(Just so you know, I sung the title to this post from that song in Top Gun, Lost that loving feeling.)
I'm feeling a big blah lately. I'm not satisfied with anything that I'm doing. For example, I've been working on a new story and have made such amazing progress and was super happy about it, but today, I'm ready to scrap it all and walk away. All that work and excitement got smothered out.
I always prefer the idea of walking away.
This means that my restless nature has returned to me and I'm in for a time. I may have written about this before.
I'm trying to work through it diplomatically, which is something that I never used to do. Normally, I step back and let it take control. That approach never helps.
The desire to leave is strong though. If I could pack up my essentials and go off into the woods somewhere and exist simply, it would make me happy.
I don't know why I get this way but it's been a feeling that has tormented me since I was a kid.

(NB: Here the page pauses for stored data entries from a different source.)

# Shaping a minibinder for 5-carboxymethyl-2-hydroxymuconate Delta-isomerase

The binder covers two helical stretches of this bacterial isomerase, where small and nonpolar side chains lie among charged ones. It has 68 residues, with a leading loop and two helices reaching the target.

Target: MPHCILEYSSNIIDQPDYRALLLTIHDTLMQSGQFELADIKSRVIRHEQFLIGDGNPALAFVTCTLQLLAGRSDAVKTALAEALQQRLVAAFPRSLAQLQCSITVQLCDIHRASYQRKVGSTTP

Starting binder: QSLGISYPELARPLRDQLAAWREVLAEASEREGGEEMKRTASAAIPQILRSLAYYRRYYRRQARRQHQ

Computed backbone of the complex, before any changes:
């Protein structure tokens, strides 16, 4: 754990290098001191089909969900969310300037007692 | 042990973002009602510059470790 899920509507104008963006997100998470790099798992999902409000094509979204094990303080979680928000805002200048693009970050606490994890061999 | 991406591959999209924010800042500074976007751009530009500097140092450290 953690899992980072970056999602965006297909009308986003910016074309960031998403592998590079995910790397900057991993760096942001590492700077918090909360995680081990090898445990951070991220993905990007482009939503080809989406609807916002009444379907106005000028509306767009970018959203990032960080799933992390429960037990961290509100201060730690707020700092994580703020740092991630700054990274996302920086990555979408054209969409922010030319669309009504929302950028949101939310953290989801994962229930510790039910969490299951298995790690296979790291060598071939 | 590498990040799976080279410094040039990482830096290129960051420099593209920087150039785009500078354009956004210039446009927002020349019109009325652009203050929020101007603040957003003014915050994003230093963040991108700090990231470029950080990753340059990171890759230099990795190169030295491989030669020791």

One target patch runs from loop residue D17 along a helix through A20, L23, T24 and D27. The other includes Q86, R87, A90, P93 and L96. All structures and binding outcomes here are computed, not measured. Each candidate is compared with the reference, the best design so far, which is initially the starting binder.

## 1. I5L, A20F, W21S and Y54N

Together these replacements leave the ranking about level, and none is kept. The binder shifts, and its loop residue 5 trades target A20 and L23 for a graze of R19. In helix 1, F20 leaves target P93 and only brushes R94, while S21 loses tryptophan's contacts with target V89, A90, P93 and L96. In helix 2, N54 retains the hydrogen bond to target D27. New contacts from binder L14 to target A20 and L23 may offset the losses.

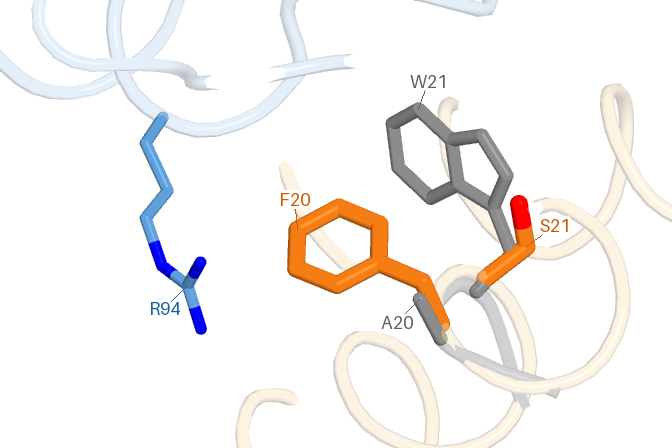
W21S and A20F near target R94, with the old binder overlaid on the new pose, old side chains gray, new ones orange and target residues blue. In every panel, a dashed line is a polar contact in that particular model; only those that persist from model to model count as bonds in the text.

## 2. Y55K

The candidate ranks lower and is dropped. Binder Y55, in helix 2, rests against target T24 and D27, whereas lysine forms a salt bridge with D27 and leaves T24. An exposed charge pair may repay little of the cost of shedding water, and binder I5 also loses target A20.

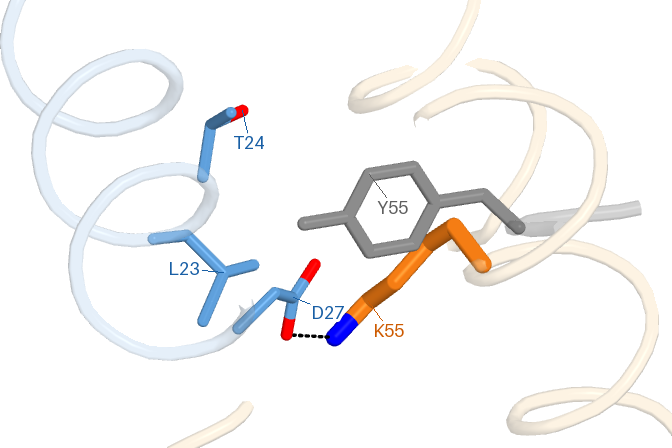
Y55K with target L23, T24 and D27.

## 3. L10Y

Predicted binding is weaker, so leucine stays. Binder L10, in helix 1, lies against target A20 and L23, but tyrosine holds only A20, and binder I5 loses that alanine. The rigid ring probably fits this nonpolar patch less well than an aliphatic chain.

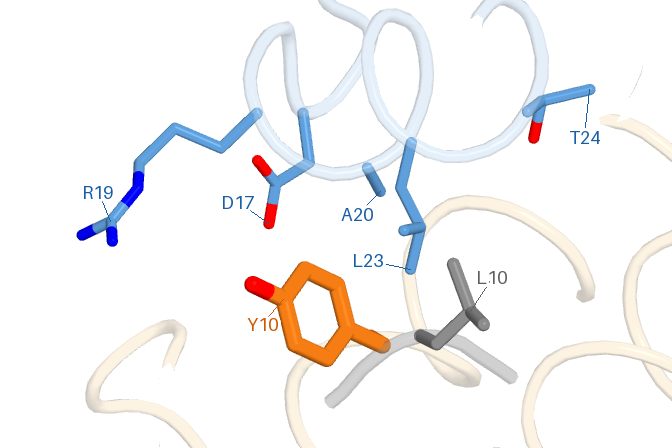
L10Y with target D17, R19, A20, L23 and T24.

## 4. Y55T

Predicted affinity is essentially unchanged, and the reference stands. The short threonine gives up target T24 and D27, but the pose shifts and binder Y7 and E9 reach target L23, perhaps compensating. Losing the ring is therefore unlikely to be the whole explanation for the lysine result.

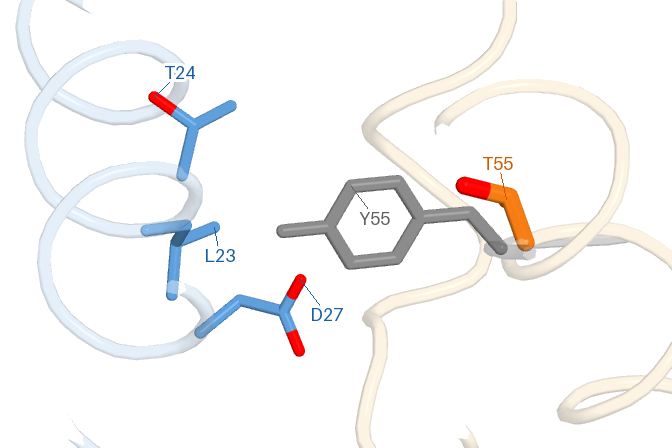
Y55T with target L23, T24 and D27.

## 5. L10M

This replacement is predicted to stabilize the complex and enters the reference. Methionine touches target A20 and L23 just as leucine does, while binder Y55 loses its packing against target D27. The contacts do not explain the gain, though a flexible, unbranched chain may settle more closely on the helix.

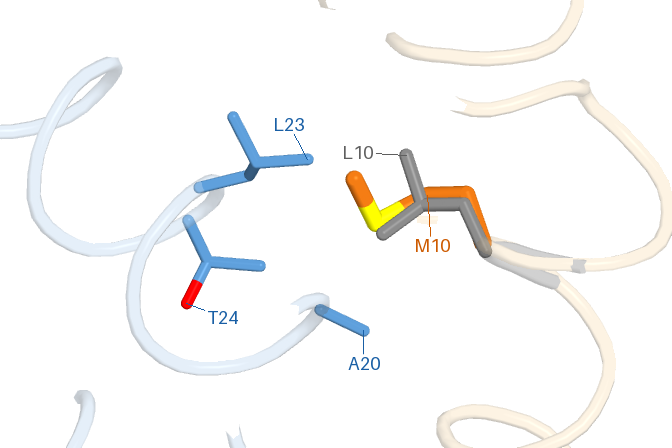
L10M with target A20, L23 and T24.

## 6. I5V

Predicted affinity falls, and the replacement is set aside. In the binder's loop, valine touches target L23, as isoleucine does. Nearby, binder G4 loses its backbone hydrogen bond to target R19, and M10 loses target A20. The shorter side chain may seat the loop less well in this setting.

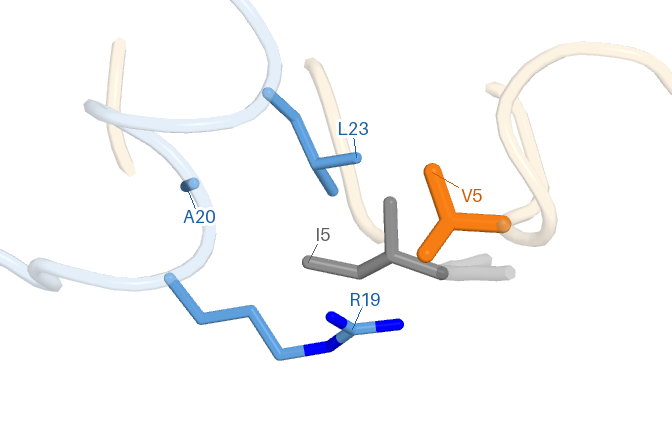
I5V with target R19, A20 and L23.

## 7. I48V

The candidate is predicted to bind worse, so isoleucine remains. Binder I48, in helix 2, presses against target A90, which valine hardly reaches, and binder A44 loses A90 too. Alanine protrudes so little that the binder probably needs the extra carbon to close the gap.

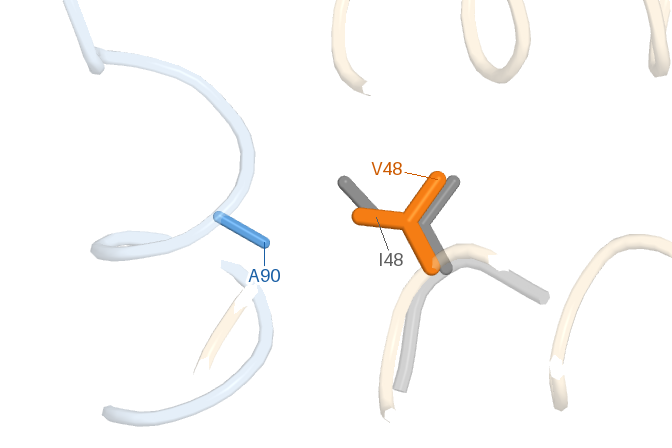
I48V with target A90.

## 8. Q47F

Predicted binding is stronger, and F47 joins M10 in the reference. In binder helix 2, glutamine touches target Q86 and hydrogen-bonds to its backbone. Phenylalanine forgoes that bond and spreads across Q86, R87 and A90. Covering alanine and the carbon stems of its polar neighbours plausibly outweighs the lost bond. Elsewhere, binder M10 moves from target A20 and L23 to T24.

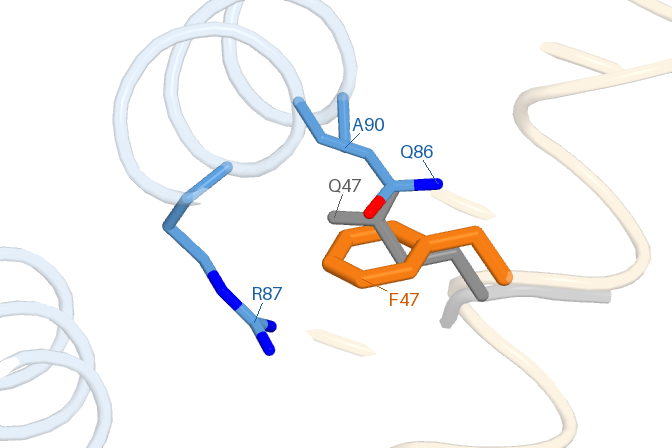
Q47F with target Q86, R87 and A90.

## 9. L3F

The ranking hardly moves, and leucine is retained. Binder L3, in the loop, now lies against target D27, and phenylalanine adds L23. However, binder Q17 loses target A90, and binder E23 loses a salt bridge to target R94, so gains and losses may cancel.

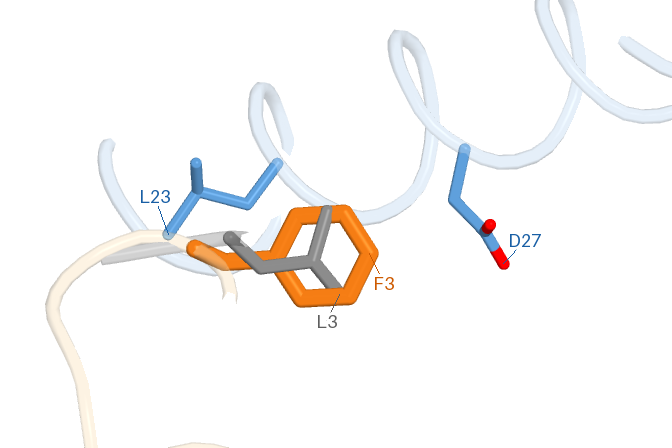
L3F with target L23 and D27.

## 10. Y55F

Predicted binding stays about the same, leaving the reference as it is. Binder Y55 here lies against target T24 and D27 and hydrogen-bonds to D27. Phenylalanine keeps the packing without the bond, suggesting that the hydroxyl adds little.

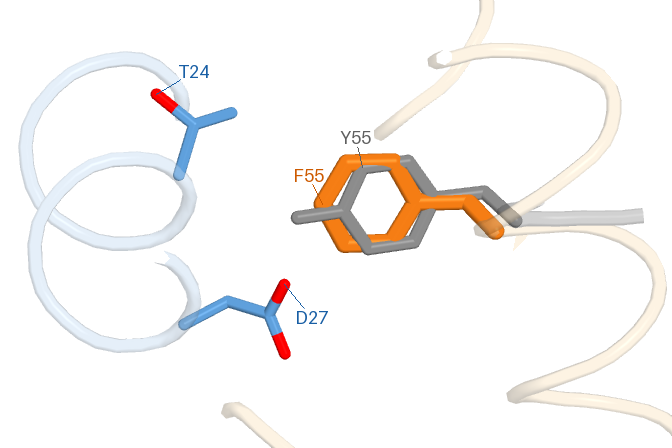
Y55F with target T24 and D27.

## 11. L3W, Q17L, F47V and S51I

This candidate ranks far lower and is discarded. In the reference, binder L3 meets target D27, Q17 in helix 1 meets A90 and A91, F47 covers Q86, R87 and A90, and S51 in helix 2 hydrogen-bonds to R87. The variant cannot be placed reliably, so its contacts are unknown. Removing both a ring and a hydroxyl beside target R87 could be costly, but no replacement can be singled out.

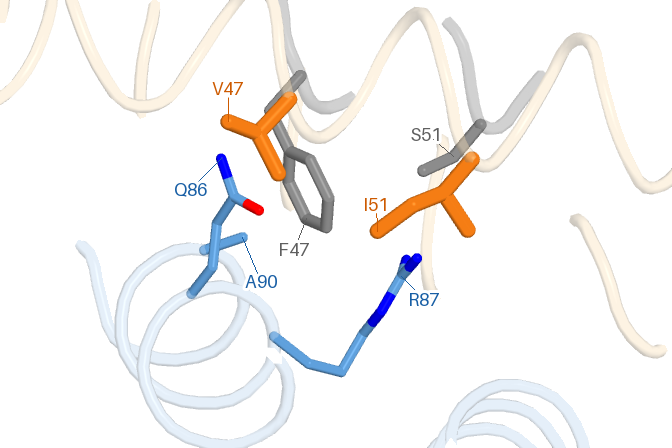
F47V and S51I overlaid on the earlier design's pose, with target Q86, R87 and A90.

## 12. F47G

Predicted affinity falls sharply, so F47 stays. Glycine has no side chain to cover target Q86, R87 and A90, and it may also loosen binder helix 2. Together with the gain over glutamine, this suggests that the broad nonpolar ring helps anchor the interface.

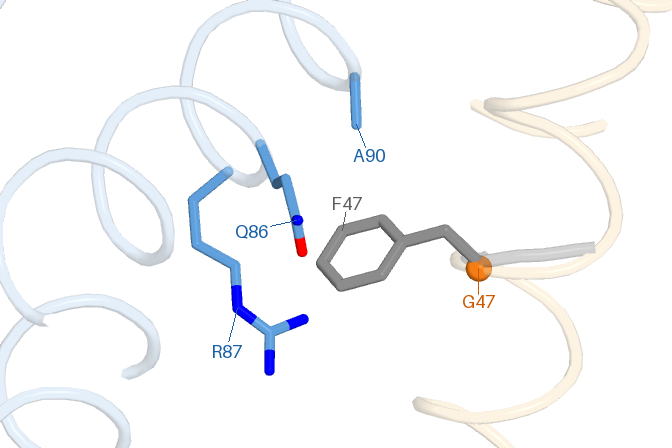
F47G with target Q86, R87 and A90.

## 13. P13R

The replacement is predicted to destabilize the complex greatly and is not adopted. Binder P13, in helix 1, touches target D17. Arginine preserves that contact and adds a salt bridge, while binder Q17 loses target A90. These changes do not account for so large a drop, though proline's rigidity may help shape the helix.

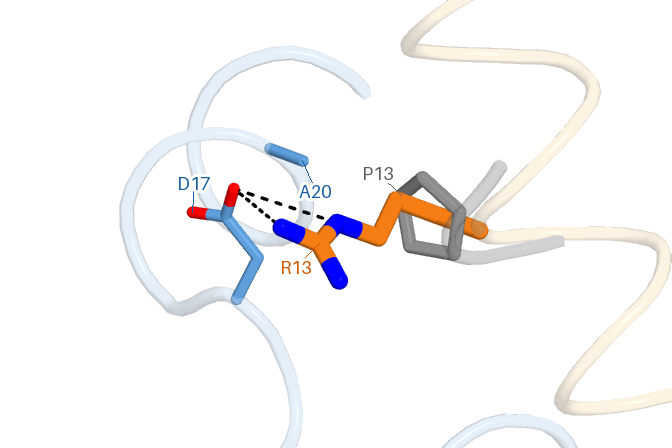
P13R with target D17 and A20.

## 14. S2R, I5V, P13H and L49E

I guess part of it could be boredom. My life is predictable and though I enjoy the lack of spontaneity in my life, I'm tired of being stationary. I've always longed for the adventure of living.
The other part is just to get away from the things I have to deal with. I get caught up in it all and allow it to drag me down and take control. I feel like I don't appreciate all the things that I have because I'm too focused on all the shit. I re-open old wounds, so to speak, and worry over them again. As if there's something that I could do now that I wasn't able to do while I was going through it. Or I allow these old hurts to poison the clarity I worked so hard to achieve through the "lesson" they were meant to teach me. Everything is always unraveling around me. It's tiresome.
It's human nature I suppose.
I don't know. There's got to be something more. I wish I could find a way to calm that restless part of my soul. Today on the drive to work I wondered if I would ever find that one thing that I feel I need. If I did, would it be enough? Will I always want more?